As things were then proceeding, this appeared unlikely. The Indian commander seemed bent on a death ride. Already, the Fifth Fleet staff analysts had decided that the Indians hoped to shame the Americans with the slaughter—as the Iraqis had done during Desert Storm by drawing media attention to what was falsely called the “Highway of Death.” More than one historian had noted that press coverage of that event had caused the war to be stopped at least a day or two earlier than it should have been. The price had been several decades of problems in the Persian Gulf. Connelly did not intend to repeat that mistake.

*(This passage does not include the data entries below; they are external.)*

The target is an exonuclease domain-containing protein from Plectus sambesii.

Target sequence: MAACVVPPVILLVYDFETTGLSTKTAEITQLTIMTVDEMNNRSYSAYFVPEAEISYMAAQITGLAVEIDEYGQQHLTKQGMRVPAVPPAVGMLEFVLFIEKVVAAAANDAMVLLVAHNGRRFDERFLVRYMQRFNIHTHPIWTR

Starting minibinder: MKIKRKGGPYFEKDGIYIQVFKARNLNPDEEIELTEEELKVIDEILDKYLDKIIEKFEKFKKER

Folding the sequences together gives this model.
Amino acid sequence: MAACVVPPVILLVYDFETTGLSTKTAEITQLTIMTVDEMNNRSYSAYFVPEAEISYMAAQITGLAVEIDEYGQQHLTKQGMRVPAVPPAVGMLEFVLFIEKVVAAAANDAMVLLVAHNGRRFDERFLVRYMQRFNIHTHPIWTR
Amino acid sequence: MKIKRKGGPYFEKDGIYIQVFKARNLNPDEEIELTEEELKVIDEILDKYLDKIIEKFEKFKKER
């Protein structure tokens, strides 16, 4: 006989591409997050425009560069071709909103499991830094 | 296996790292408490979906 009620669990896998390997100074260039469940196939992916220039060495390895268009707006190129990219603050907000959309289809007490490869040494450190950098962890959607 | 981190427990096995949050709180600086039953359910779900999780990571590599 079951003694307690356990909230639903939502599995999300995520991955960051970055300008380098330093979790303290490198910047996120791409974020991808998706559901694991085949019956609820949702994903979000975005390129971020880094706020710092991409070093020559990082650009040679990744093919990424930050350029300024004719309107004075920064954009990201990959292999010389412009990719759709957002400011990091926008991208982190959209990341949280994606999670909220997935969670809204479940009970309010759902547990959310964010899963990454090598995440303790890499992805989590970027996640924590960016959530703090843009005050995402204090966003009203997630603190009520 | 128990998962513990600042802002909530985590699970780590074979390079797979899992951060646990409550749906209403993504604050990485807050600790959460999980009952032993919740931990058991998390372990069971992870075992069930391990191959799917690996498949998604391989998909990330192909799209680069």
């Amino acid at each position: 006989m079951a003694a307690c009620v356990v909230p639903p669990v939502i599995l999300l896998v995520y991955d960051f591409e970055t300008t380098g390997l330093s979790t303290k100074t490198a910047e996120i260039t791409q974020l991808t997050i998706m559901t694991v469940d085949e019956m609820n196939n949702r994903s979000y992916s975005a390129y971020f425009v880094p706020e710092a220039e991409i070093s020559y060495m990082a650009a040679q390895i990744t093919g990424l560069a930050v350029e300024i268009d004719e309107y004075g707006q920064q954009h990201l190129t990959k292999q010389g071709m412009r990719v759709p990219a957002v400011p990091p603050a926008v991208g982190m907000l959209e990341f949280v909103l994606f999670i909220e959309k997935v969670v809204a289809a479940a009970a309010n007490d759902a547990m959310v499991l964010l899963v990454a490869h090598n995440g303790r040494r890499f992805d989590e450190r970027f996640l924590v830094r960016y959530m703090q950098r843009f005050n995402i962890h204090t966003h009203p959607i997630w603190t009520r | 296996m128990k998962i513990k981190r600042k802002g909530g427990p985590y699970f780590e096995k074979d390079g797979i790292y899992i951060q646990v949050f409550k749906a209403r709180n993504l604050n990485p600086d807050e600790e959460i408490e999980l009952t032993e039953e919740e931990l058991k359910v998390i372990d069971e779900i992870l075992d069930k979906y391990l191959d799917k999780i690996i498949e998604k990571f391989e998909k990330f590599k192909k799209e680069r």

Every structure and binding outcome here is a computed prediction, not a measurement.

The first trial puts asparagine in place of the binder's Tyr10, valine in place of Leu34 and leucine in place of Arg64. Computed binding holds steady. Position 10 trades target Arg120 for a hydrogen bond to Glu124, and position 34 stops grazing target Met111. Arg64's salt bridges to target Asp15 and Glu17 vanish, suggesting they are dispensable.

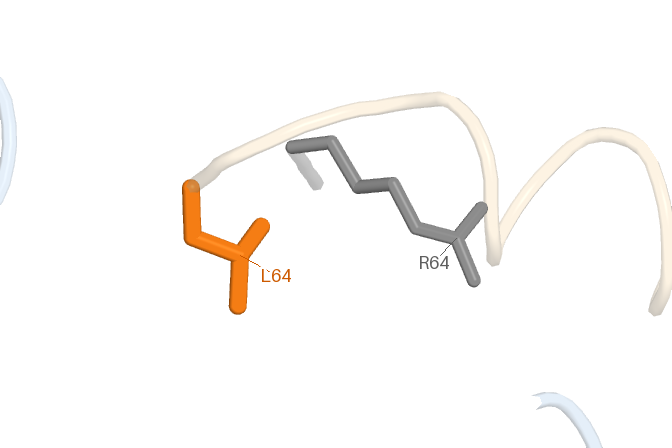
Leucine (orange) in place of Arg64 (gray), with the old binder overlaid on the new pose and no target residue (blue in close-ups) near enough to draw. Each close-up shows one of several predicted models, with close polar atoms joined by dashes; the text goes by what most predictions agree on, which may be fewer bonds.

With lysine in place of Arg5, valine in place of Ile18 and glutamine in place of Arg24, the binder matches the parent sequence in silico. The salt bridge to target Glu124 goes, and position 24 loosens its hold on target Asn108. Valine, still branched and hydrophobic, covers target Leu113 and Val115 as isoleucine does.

Over the Lakshadweep Sea, 0700 Hours, May 7th, 2016
The Global Hawk reconnaissance drone was settled safely over the Indian task force, and the live satellite imagery feed was operating perfectly. Launched eighteen hours earlier from Diego Garcia, it would stay in the air for days, feeding data to the American forces. Right now, the main camera was focused upon the Indian aircraft carrier Viraat, at one time the British flattop Hermes. She carried a dozen modernized Sea Harrier fighter-bombers, which were currently loaded with rather elderly Sea Eagle antiship missiles. Admiral Jadeja figured that he’d been indulging in a bit of wishful thinking when he’d had the Harriers tasked. More than likely, they would never leave the deck of the Viraat. His only real question was whether the attack that demolished them all would come from a submarine or from the air. Either way, the death of his fleet might serve to shame the superpower into relaxing its hold on Sri Lanka. In truth, he doubted that.